Inégalités sociales et violences scolaires : c’est pas les flics la solution !

Le discours autour de la « violence » dans les établissements scolaires a fait son retour, et le gouvernement propose d’envoyer des flics dans les bahuts. Mais de quelle violence parle-t-on ?

Les indicateurs officiels, nationaux ou internationaux, le disent : en France, le lien entre milieu social et résultats scolaires est parmi l’un des plus élevé des pays de l’OCDE. 

Priorité à la répression ?

Le rapport PISA (Programme international pour le suivi des acquis des élèves) montre que les élèves issus d’un milieu socio-économique défavorisé ont enregistré 118 points de moins en sciences que ceux issus d’un milieu favorisé, l’équivalent de presque quatre années de scolarité.

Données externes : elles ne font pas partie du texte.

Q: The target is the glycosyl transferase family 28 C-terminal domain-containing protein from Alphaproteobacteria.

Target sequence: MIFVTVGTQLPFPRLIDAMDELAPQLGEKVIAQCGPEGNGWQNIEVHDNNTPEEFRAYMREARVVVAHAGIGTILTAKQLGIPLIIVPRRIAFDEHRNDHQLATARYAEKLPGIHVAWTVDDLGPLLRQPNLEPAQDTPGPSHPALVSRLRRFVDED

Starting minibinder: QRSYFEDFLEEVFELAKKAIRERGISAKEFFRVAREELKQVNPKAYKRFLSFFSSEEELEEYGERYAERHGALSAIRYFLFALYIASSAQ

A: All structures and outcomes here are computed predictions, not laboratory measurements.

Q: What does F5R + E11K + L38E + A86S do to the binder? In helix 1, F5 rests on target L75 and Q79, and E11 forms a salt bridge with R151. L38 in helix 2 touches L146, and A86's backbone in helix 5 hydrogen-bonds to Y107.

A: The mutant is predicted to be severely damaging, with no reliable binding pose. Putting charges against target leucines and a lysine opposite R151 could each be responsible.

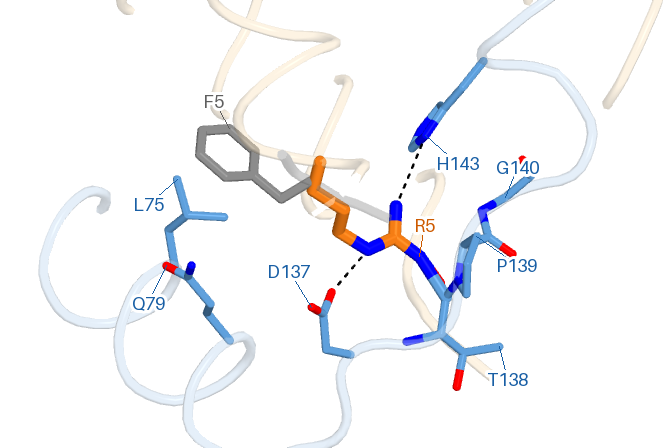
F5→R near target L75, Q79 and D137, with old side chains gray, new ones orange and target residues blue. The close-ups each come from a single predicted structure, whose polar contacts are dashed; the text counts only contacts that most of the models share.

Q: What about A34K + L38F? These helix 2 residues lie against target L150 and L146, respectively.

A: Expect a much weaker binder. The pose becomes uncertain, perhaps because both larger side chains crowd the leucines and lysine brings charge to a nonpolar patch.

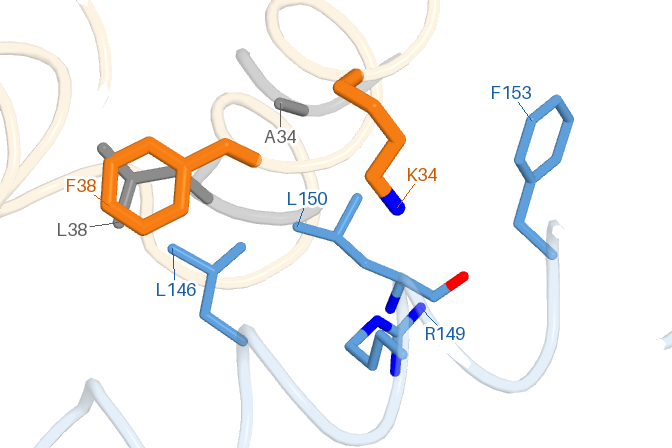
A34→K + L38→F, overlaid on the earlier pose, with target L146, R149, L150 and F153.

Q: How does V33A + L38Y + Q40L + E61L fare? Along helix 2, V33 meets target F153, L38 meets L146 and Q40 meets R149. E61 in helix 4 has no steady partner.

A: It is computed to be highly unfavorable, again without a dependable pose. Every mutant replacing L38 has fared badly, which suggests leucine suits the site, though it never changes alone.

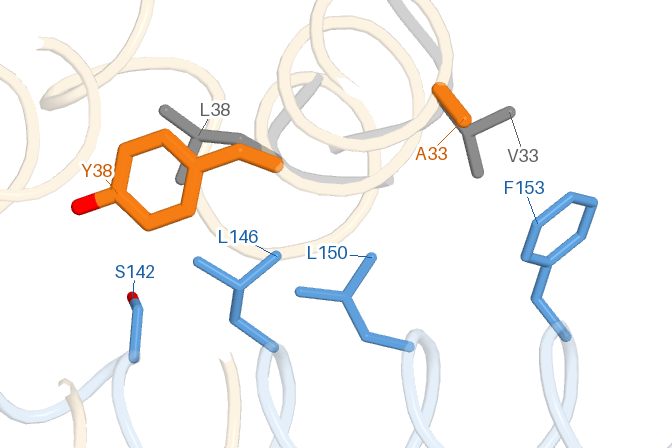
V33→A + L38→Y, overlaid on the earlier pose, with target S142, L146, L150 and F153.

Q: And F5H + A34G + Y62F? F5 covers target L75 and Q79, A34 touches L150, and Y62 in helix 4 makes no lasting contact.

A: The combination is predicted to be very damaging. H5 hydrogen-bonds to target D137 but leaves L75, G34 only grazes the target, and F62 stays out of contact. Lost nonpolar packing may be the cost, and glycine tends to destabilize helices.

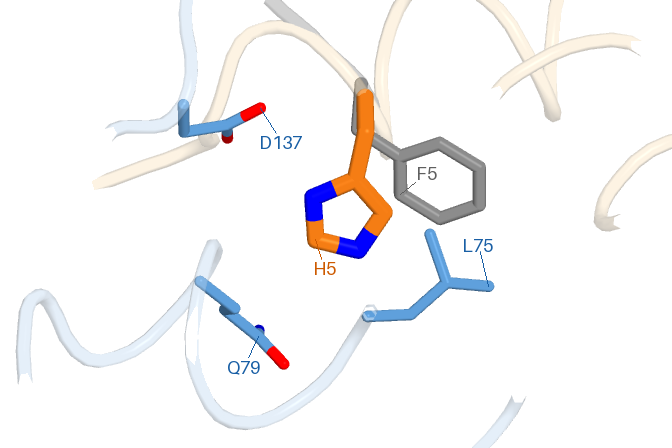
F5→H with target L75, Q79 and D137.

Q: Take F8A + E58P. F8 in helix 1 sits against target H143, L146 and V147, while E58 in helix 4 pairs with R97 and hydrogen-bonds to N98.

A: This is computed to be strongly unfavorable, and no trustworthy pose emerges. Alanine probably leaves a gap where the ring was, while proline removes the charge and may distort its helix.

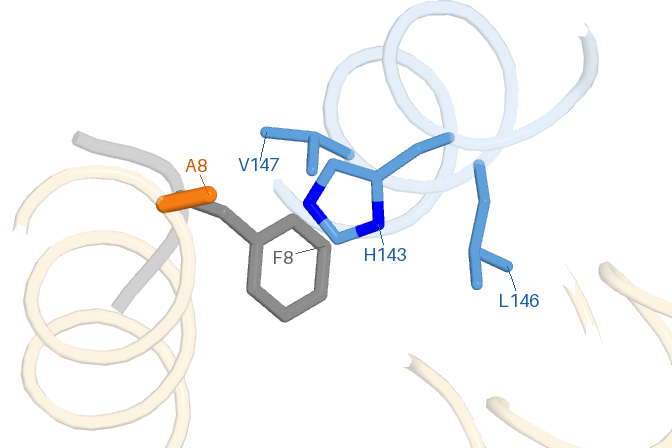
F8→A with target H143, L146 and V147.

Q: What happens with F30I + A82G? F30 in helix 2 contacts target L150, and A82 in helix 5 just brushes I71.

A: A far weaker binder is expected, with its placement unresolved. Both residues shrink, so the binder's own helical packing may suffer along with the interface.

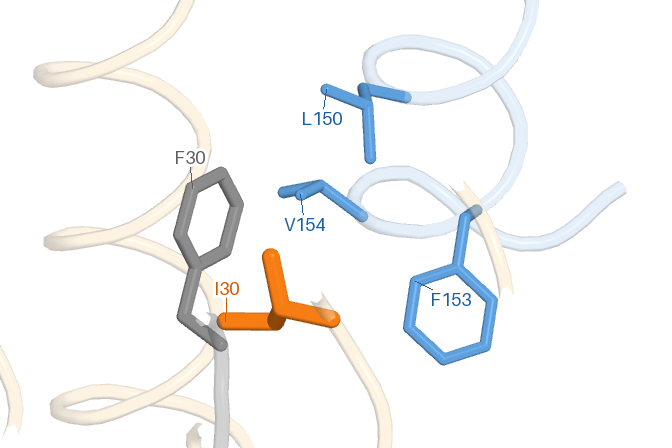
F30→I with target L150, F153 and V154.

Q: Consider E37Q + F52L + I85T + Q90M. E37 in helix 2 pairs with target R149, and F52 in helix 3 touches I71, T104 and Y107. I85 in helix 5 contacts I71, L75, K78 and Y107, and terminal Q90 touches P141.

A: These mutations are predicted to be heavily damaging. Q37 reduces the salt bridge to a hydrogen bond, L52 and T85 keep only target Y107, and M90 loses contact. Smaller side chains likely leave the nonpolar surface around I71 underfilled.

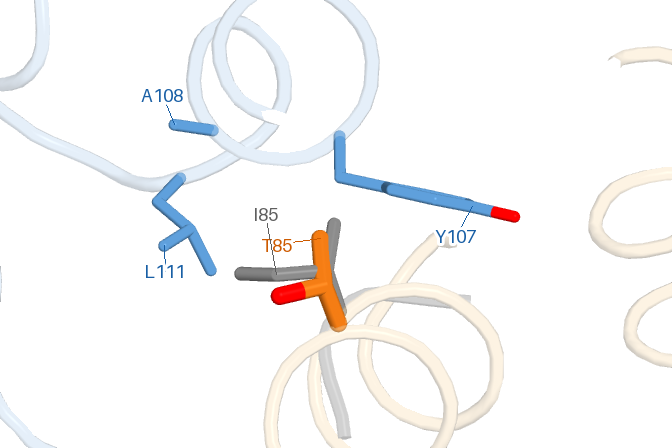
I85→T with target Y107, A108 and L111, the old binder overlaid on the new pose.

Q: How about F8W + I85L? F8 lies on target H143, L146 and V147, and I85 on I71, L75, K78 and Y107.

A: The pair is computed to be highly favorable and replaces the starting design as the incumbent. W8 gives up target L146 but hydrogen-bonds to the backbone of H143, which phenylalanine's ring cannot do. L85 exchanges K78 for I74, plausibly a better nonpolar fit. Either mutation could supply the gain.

Une étude du Cnesco, le Conseil national de l’évaluation du système scolaire, montre en outre qu’un élève d’un quartier défavorisé réussit deux fois moins qu’un élève de quartier favorisé. 

Alors pas de scoop, dira-t-on. Tout cela se sait depuis depuis au moins l’époque de la création des Zones d’éducation prioritaire dans les années 1980 qui, face au constat du lien entre milieu social et résultats scolaires, devaient donner davantage de moyens aux écoles et établissements des quartiers populaires. Mais c’est quand une situation de violence vient à cristalliser toutes les inégalités que ministres et gouvernements font mine de s’intéresser au phénomène. Et avec Blanquer, autant dire que les équipes pédagogiques et les élèves n’ont qu’à bien se tenir, car son idée de génie c’est : des flics dans les écoles !

La semaine dernière, une large part de l’actualité médiatique s’est focalisée sur la vidéo montrant un élève menaçant son enseignante avec un pistolet factice dans un lycée de Créteil. Le ministre de l’Éducation a sauté sur l’occasion pour distiller son venin réactionnaire sur le nécessaire retour de l’autorité dans les établissements publics. Bientôt il y aura plus de prisons que d’écoles ! 

De quelle violence parle-t-on ?

La violence frappe d’abord les milliers de jeunes qui sont exclus du système scolaire chaque année, après la 3e ou après le bac, ceux et celles qui sont mal orientés, envoyés dans des filières non choisies, celles et ceux des établissements les plus populaires, serrés comme des sardines à plus de 30, parfois dès la maternelle ! C’est aussi la violence envers les enseignantEs, victimes des suppressions de postes, de conditions de travail dégradées d’année en année, du temps de travail qui s’alourdit.

La violence physique existe dans les écoles, et les équipes éducatives et les personnels des établissements scolaires sont les mieux placés pour le savoir. Mais quand ils la dénoncent comme étant la conséquence d’un délitement social profond dû à la crise de l’économie capitaliste et aux politiques de casse du service public de l’éducation, ils ne reçoivent que mépris et silence des différents gouvernements qui continuent de plus belle à tailler dans le vif ! 

La journée de grève dans l’éducation le lundi 12 novembre doit marquer le point de départ d’une bataille déterminée pour la défense du service public d’éducation, par la création massive de postes de fonctionnaires enseignantEs, de médecins scolaires, d’infirmières, de psychologues, de personnels qualifiés pour s’occuper de jeunes enfants en maternelle, pour la titularisation de l’ensemble des précaires de ce secteur, pour le classement en éducation prioritaire des établissements qui le réclament dans le premier et le second degré, incluant les lycées. Et le 12 ne doit être qu’un début pour la construction d’une grève prolongée de la maternelle à l’université.